Recorded data
◇ ◇ ◇ ◇ ◇

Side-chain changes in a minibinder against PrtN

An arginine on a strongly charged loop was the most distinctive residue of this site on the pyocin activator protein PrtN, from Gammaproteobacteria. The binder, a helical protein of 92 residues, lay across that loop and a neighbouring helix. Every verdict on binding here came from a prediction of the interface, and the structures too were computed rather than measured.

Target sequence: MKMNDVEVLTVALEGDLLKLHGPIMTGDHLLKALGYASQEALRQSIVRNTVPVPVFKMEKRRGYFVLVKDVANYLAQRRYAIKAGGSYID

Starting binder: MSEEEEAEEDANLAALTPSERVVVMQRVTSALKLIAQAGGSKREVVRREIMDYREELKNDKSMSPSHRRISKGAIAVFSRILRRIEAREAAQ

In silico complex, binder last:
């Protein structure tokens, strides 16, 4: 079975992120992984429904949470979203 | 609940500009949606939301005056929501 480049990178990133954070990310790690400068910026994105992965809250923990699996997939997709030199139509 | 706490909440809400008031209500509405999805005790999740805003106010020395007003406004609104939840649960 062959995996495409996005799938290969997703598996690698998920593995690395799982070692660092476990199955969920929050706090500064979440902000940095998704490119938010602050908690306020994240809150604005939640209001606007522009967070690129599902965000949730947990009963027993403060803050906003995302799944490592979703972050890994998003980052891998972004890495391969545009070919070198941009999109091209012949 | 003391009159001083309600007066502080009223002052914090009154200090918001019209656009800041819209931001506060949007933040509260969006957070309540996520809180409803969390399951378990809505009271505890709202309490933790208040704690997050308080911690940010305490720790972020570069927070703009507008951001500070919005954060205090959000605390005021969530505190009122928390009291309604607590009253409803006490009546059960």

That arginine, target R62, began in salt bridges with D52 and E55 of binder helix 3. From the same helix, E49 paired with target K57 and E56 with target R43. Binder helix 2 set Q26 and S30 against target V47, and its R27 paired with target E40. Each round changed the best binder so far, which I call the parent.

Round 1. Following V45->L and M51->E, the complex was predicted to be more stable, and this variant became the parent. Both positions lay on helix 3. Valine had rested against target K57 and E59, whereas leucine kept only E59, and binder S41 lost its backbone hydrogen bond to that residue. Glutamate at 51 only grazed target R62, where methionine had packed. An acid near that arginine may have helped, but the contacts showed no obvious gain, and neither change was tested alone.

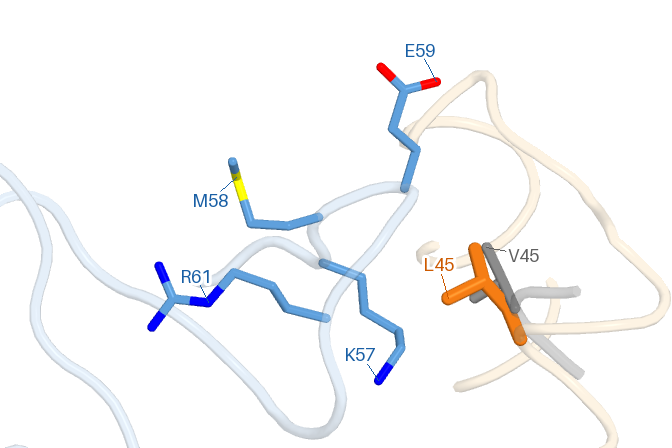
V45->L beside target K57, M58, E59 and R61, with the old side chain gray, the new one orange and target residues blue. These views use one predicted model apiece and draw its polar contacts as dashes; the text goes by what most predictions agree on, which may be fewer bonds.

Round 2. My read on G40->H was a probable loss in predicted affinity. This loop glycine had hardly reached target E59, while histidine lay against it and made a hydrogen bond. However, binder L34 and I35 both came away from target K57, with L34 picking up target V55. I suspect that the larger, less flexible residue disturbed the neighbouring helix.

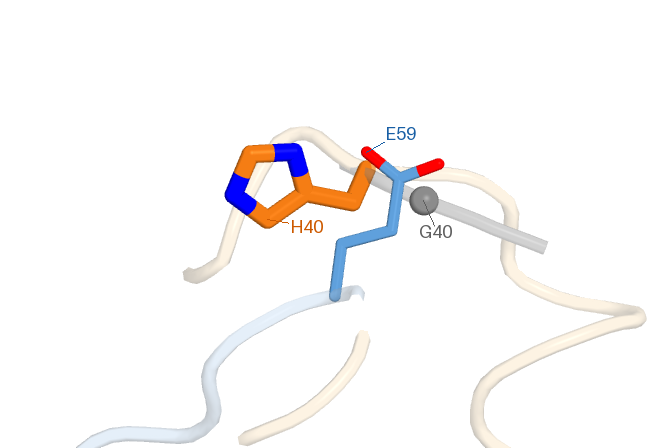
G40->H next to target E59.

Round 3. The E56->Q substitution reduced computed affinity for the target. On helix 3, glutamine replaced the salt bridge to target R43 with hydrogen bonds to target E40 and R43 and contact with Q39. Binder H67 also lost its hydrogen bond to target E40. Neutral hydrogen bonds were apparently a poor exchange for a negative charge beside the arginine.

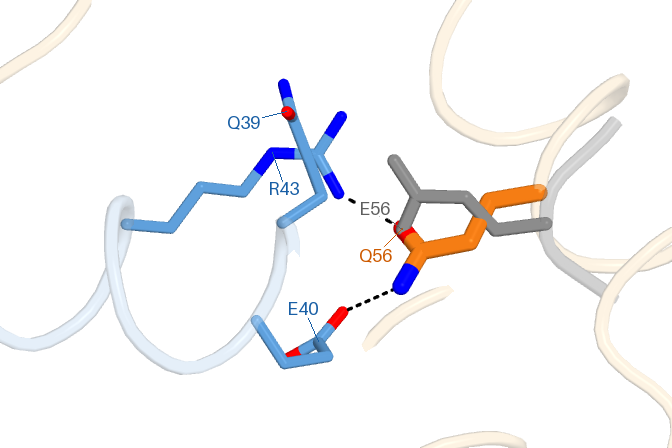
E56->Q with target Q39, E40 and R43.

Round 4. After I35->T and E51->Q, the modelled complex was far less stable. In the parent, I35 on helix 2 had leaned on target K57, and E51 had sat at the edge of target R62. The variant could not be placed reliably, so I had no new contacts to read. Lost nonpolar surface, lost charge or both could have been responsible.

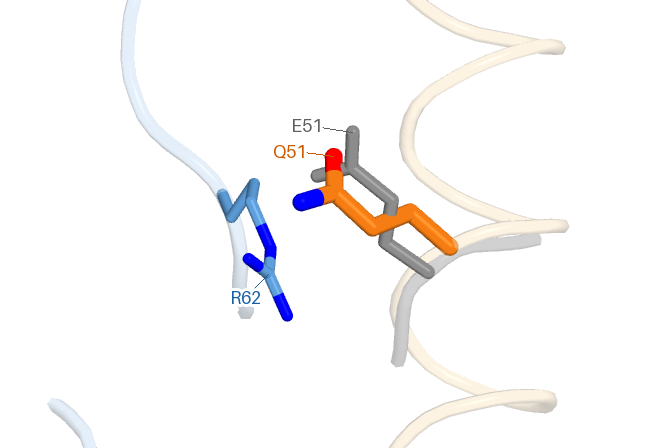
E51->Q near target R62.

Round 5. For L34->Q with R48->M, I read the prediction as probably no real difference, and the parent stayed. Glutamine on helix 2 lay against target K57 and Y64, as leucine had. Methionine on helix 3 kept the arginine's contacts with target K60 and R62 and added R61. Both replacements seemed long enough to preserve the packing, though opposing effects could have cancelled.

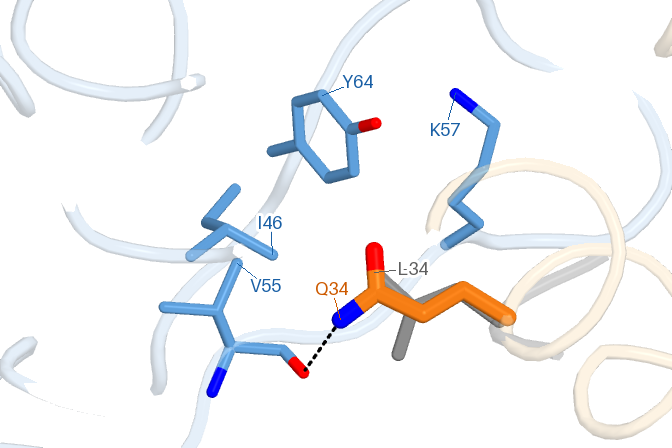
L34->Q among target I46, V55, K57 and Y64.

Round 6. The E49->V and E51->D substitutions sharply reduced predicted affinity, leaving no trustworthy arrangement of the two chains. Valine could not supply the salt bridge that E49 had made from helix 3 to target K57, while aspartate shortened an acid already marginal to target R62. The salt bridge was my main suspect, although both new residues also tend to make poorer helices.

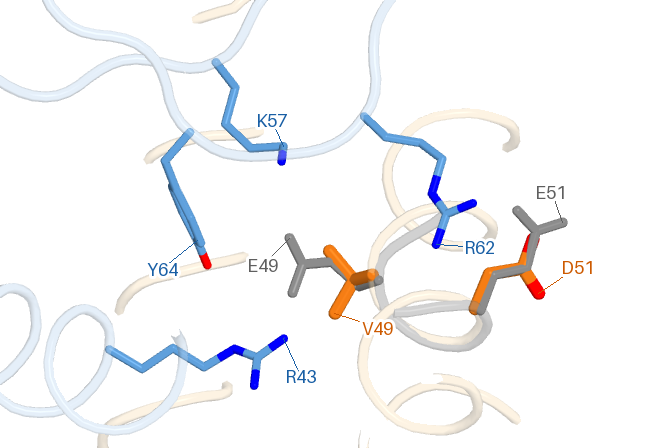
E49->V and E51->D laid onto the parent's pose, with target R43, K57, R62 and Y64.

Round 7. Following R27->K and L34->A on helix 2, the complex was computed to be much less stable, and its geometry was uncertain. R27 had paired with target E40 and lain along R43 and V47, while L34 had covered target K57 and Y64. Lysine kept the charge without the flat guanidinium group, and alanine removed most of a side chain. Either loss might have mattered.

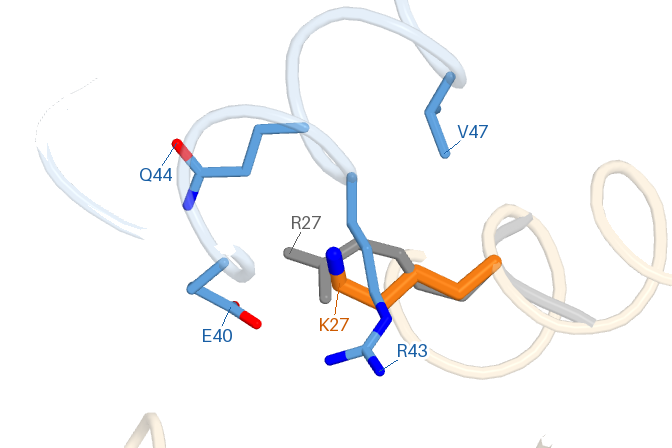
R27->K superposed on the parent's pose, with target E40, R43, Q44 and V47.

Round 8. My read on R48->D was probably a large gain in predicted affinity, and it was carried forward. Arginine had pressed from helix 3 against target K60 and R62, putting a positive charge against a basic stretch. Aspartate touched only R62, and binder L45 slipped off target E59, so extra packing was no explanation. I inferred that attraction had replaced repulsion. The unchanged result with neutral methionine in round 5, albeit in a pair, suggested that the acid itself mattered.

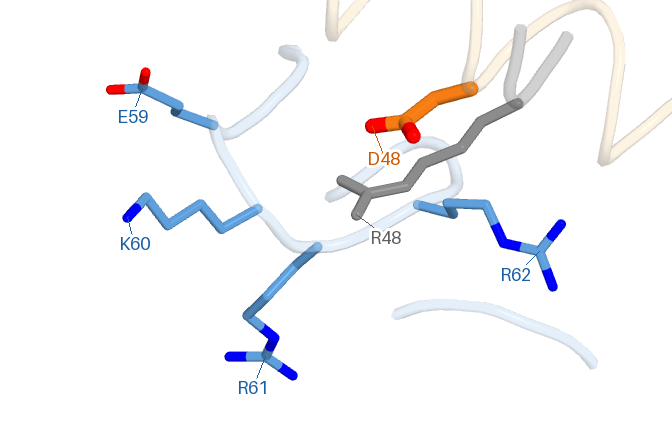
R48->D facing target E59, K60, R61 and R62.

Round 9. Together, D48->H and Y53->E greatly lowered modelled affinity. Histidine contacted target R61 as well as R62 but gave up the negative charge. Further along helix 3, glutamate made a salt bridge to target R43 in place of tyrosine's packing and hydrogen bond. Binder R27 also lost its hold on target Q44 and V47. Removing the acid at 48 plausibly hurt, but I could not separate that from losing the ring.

◇ ◇ ◇ ◇ ◇

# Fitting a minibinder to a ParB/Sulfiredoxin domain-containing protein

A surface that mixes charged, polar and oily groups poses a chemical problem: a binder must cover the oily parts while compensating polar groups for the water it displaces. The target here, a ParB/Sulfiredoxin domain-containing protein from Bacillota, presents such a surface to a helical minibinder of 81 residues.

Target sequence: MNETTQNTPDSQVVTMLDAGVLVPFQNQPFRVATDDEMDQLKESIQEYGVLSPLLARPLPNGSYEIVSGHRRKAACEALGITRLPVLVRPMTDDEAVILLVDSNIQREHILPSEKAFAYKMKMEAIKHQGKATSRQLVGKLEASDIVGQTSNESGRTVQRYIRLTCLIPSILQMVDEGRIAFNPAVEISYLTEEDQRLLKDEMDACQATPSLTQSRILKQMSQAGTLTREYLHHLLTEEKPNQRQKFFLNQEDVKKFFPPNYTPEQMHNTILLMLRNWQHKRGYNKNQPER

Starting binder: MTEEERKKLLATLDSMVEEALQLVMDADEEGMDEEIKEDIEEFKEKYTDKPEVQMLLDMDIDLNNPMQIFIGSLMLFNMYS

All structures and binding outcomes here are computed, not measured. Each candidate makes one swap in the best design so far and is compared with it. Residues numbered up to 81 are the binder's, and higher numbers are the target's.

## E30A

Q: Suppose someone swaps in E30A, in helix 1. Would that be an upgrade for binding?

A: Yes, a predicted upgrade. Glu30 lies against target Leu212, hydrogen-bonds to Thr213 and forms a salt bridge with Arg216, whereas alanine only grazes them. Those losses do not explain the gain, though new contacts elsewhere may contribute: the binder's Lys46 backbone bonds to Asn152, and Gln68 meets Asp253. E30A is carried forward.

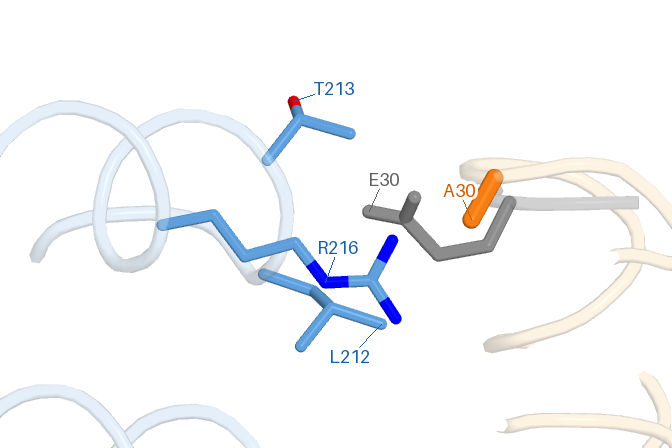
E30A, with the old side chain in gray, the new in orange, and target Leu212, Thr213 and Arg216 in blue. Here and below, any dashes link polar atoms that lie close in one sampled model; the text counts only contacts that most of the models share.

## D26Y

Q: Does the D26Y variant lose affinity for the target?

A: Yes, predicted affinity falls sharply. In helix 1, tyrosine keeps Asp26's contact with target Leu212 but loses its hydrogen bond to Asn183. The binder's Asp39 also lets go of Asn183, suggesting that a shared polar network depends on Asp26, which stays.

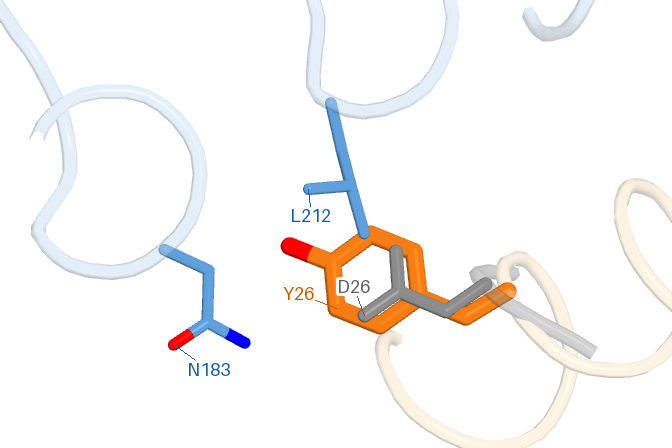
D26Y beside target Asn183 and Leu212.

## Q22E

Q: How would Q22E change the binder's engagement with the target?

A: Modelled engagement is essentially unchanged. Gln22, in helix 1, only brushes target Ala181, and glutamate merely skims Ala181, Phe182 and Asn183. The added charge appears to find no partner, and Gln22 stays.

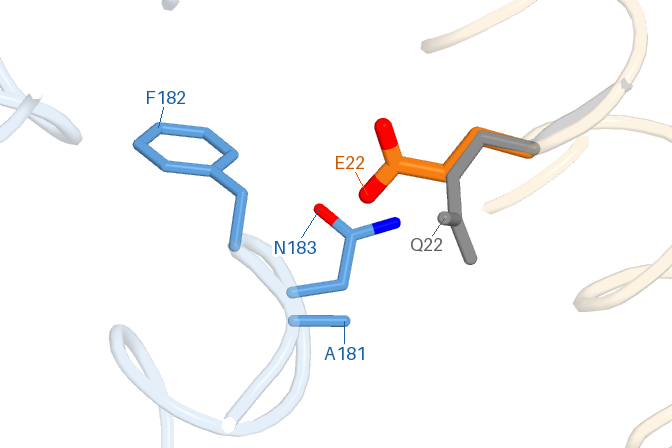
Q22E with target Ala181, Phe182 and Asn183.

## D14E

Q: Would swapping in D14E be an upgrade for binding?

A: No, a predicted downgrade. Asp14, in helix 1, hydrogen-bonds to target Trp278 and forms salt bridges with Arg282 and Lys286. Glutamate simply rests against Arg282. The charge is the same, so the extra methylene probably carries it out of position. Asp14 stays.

◇ ◇ ◇ ◇ ◇

* **ACTIVITY**
Look above for the line with "All structures and" and the line with "A: No, a predicted", then copy exactly the lines from the first through the second, both kept, with no pictures.

* **REPLY TO THE TASK**
All structures and binding outcomes here are computed, not measured. Each candidate makes one swap in the best design so far and is compared with it. Residues numbered up to 81 are the binder's, and higher numbers are the target's.

## E30A

Q: Suppose someone swaps in E30A, in helix 1. Would that be an upgrade for binding?

A: Yes, a predicted upgrade. Glu30 lies against target Leu212, hydrogen-bonds to Thr213 and forms a salt bridge with Arg216, whereas alanine only grazes them. Those losses do not explain the gain, though new contacts elsewhere may contribute: the binder's Lys46 backbone bonds to Asn152, and Gln68 meets Asp253. E30A is carried forward.

E30A, with the old side chain in gray, the new in orange, and target Leu212, Thr213 and Arg216 in blue. Here and below, any dashes link polar atoms that lie close in one sampled model; the text counts only contacts that most of the models share.

## D26Y

Q: Does the D26Y variant lose affinity for the target?

A: Yes, predicted affinity falls sharply. In helix 1, tyrosine keeps Asp26's contact with target Leu212 but loses its hydrogen bond to Asn183. The binder's Asp39 also lets go of Asn183, suggesting that a shared polar network depends on Asp26, which stays.

D26Y beside target Asn183 and Leu212.

## Q22E

Q: How would Q22E change the binder's engagement with the target?

A: Modelled engagement is essentially unchanged. Gln22, in helix 1, only brushes target Ala181, and glutamate merely skims Ala181, Phe182 and Asn183. The added charge appears to find no partner, and Gln22 stays.

Q22E with target Ala181, Phe182 and Asn183.

## D14E

Q: Would swapping in D14E be an upgrade for binding?

A: No, a predicted downgrade. Asp14, in helix 1, hydrogen-bonds to target Trp278 and forms salt bridges with Arg282 and Lys286. Glutamate simply rests against Arg282. The charge is the same, so the extra methylene probably carries it out of position. Asp14 stays.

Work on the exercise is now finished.